─── Supplied data

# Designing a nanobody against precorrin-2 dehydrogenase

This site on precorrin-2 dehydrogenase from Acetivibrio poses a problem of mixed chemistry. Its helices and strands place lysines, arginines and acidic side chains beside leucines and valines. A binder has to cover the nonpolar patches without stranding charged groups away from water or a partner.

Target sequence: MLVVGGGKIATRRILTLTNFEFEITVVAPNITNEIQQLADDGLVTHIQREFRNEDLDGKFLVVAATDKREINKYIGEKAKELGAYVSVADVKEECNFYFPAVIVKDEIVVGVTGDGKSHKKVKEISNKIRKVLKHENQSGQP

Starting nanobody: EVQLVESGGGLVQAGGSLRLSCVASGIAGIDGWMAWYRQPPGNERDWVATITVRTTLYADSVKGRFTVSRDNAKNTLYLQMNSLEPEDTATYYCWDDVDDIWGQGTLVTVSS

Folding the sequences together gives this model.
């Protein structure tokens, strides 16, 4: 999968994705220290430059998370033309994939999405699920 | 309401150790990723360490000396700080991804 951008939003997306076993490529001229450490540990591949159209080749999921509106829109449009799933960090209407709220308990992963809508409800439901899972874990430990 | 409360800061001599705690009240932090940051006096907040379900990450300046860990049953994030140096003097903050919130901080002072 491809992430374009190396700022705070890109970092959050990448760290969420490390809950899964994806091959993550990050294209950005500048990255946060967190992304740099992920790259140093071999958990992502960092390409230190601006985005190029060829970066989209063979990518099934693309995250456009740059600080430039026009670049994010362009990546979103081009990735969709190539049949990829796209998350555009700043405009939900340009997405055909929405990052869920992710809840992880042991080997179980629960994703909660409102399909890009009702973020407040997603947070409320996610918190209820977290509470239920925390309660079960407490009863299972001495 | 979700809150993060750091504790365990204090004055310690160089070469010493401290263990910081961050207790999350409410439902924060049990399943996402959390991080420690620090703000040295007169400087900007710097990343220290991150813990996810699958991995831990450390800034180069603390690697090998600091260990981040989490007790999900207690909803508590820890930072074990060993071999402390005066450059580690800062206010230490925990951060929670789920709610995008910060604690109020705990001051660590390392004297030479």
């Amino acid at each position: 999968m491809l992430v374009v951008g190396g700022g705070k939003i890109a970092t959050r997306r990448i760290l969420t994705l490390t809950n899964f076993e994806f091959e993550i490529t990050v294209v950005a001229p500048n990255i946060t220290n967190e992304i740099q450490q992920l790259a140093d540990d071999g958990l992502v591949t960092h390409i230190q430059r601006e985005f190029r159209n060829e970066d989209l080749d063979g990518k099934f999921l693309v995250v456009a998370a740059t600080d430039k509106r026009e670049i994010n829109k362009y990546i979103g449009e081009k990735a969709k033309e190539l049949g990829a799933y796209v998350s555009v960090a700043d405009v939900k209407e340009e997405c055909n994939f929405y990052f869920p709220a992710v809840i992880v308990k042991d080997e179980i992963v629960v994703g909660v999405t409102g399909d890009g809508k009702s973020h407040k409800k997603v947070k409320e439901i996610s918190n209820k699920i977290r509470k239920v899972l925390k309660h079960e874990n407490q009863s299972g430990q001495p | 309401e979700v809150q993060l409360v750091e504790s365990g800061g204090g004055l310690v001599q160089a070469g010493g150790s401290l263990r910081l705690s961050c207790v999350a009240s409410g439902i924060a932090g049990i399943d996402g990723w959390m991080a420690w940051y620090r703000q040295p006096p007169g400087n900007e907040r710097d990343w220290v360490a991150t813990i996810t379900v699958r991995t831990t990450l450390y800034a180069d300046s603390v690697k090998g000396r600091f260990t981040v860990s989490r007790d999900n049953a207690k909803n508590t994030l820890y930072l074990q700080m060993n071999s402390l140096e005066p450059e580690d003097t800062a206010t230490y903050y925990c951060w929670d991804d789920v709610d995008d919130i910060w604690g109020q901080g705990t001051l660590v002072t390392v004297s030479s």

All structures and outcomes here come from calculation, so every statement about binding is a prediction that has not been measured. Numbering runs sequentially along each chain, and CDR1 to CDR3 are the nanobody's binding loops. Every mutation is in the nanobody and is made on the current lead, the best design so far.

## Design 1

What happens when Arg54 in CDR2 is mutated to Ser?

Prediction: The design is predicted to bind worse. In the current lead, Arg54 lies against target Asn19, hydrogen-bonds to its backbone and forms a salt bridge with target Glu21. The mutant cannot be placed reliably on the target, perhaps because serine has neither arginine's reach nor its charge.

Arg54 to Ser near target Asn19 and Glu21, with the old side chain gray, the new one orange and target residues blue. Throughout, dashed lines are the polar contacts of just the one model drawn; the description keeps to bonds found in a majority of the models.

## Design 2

──────
─── Supplied data

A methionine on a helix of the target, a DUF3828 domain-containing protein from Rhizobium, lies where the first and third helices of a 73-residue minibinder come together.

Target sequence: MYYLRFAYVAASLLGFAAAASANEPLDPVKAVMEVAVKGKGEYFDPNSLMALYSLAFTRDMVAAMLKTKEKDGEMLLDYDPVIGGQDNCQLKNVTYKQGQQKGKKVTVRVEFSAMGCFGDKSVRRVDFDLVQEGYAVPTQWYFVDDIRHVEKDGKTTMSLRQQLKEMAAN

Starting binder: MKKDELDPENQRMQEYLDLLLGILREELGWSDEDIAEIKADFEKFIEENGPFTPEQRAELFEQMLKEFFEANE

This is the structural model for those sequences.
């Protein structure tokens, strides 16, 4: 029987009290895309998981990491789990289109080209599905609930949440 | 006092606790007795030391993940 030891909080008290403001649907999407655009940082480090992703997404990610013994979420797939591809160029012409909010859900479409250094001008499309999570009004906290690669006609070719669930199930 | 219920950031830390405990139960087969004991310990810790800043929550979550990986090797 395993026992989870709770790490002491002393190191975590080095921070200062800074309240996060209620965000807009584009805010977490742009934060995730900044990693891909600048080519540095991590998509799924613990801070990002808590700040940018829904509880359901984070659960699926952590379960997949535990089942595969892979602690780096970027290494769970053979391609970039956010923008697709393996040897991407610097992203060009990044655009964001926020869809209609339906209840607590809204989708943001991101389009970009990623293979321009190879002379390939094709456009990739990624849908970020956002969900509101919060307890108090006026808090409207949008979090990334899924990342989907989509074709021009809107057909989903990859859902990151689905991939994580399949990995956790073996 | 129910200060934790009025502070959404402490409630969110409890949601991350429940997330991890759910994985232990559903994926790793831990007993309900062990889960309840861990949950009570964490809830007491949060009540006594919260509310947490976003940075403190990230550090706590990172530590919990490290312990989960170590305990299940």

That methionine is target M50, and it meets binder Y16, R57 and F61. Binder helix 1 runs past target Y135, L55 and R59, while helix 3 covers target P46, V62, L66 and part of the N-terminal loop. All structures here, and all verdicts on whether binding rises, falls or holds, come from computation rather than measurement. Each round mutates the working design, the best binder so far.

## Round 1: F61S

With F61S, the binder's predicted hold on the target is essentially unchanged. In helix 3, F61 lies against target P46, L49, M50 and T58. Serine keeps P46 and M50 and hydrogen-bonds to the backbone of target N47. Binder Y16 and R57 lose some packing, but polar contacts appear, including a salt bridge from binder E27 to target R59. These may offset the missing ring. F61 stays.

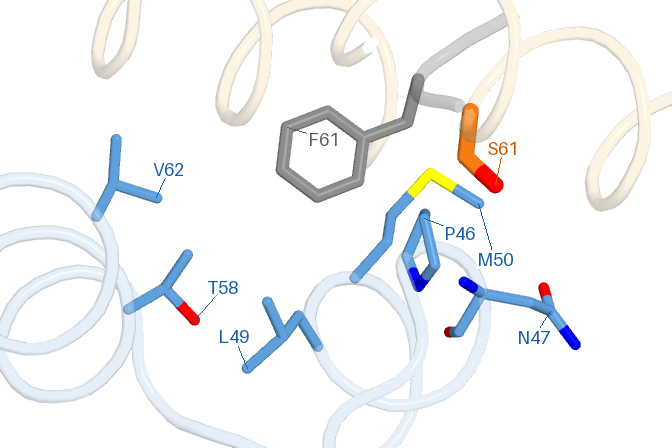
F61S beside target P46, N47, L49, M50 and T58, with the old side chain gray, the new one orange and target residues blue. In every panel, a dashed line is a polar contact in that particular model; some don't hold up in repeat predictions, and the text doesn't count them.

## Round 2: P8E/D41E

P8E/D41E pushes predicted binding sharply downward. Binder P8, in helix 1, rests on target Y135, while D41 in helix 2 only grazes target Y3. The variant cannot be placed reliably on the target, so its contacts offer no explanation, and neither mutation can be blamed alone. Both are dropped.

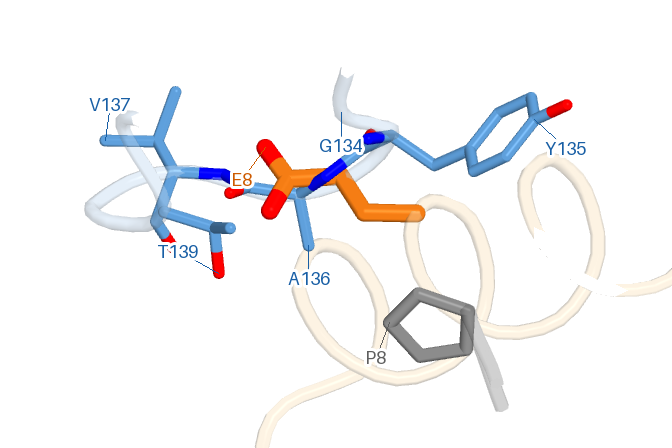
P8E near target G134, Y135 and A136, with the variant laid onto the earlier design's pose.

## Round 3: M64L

──────

What the exercise asks:
Please output exactly the lines between the one holding "# Designing a" and the one holding "This site on" in the records above, inclusive, and nothing more.

Answer box:
# Designing a nanobody against precorrin-2 dehydrogenase

This site on precorrin-2 dehydrogenase from Acetivibrio poses a problem of mixed chemistry. Its helices and strands place lysines, arginines and acidic side chains beside leucines and valines. A binder has to cover the nonpolar patches without stranding charged groups away from water or a partner.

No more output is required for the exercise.